*MATERIAL FOR THIS TASK*
<<<<

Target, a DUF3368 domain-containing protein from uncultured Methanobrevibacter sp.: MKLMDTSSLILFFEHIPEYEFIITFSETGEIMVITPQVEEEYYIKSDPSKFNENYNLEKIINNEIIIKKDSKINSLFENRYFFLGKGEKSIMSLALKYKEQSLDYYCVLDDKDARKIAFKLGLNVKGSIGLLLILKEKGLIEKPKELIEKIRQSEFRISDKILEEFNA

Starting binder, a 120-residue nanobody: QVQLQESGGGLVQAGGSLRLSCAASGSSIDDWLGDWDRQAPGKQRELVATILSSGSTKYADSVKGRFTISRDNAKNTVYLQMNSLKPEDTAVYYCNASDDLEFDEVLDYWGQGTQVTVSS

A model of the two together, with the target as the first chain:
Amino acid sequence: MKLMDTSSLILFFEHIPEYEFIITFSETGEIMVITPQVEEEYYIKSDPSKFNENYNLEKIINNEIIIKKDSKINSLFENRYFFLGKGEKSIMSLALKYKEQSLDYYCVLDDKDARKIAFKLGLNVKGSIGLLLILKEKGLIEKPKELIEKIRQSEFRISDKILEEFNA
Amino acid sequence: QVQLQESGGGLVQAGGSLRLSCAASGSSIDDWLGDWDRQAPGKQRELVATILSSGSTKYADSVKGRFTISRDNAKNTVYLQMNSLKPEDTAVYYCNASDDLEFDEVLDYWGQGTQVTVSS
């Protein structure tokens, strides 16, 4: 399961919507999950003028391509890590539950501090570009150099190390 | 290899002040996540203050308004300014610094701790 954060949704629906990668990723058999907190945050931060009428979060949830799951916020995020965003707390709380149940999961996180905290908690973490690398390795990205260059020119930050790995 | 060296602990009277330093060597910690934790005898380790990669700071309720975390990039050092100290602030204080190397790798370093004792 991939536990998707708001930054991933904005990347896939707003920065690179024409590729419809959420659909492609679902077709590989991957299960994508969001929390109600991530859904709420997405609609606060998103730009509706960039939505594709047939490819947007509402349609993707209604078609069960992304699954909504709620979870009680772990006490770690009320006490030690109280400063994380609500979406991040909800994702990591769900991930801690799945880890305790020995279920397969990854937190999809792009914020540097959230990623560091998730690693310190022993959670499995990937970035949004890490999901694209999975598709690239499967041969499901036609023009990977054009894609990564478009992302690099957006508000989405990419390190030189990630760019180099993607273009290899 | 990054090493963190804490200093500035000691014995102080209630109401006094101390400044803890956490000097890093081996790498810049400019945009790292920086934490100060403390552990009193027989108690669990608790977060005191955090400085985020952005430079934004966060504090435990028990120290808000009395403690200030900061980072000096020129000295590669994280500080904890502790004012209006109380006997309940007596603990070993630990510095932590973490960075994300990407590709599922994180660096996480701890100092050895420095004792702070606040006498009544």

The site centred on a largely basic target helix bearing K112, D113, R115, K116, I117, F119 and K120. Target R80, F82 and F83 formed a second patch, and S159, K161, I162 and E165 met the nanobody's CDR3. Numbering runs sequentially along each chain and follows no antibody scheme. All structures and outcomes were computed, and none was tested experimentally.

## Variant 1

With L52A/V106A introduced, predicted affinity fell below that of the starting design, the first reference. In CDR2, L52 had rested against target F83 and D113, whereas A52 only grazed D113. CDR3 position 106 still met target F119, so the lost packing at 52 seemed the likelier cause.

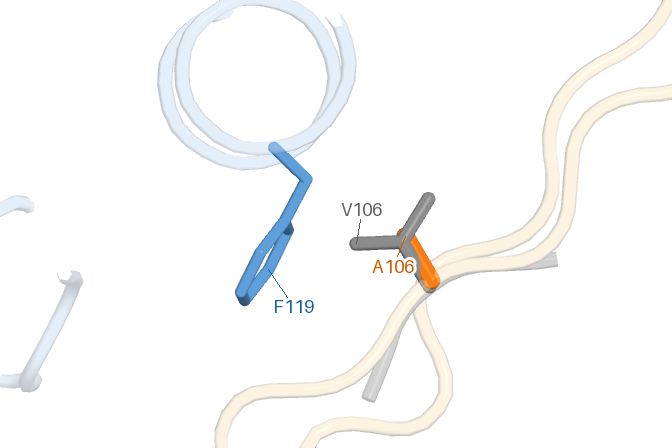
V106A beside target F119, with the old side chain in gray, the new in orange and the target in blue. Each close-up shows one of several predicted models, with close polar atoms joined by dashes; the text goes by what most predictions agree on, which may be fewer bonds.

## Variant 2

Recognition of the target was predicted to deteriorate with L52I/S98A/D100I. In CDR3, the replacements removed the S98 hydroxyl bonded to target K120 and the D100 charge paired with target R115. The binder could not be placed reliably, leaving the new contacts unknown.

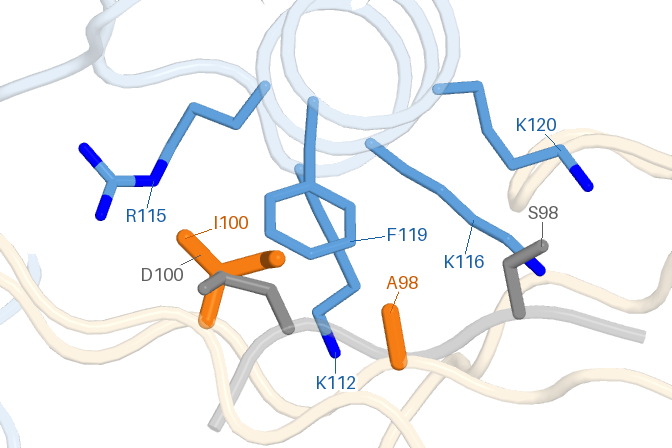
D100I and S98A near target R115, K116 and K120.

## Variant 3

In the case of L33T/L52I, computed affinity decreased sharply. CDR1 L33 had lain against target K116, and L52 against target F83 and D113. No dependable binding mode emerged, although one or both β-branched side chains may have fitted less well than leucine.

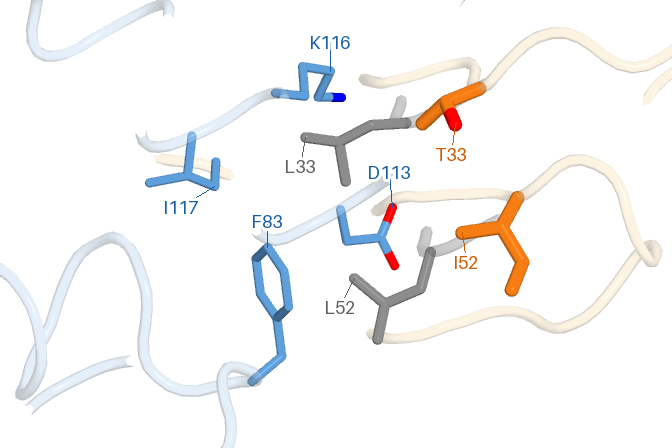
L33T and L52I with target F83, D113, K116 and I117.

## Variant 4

>>>>

*WHAT YOU WILL DO*
Filter the entries above down to the lines containing the word "predicted".

*OUTPUT OF THE TASK*
With L52A/V106A introduced, predicted affinity fell below that of the starting design, the first reference. In CDR2, L52 had rested against target F83 and D113, whereas A52 only grazed D113. CDR3 position 106 still met target F119, so the lost packing at 52 seemed the likelier cause.
V106A beside target F119, with the old side chain in gray, the new in orange and the target in blue. Each close-up shows one of several predicted models, with close polar atoms joined by dashes; the text goes by what most predictions agree on, which may be fewer bonds.
Recognition of the target was predicted to deteriorate with L52I/S98A/D100I. In CDR3, the replacements removed the S98 hydroxyl bonded to target K120 and the D100 charge paired with target R115. The binder could not be placed reliably, leaving the new contacts unknown.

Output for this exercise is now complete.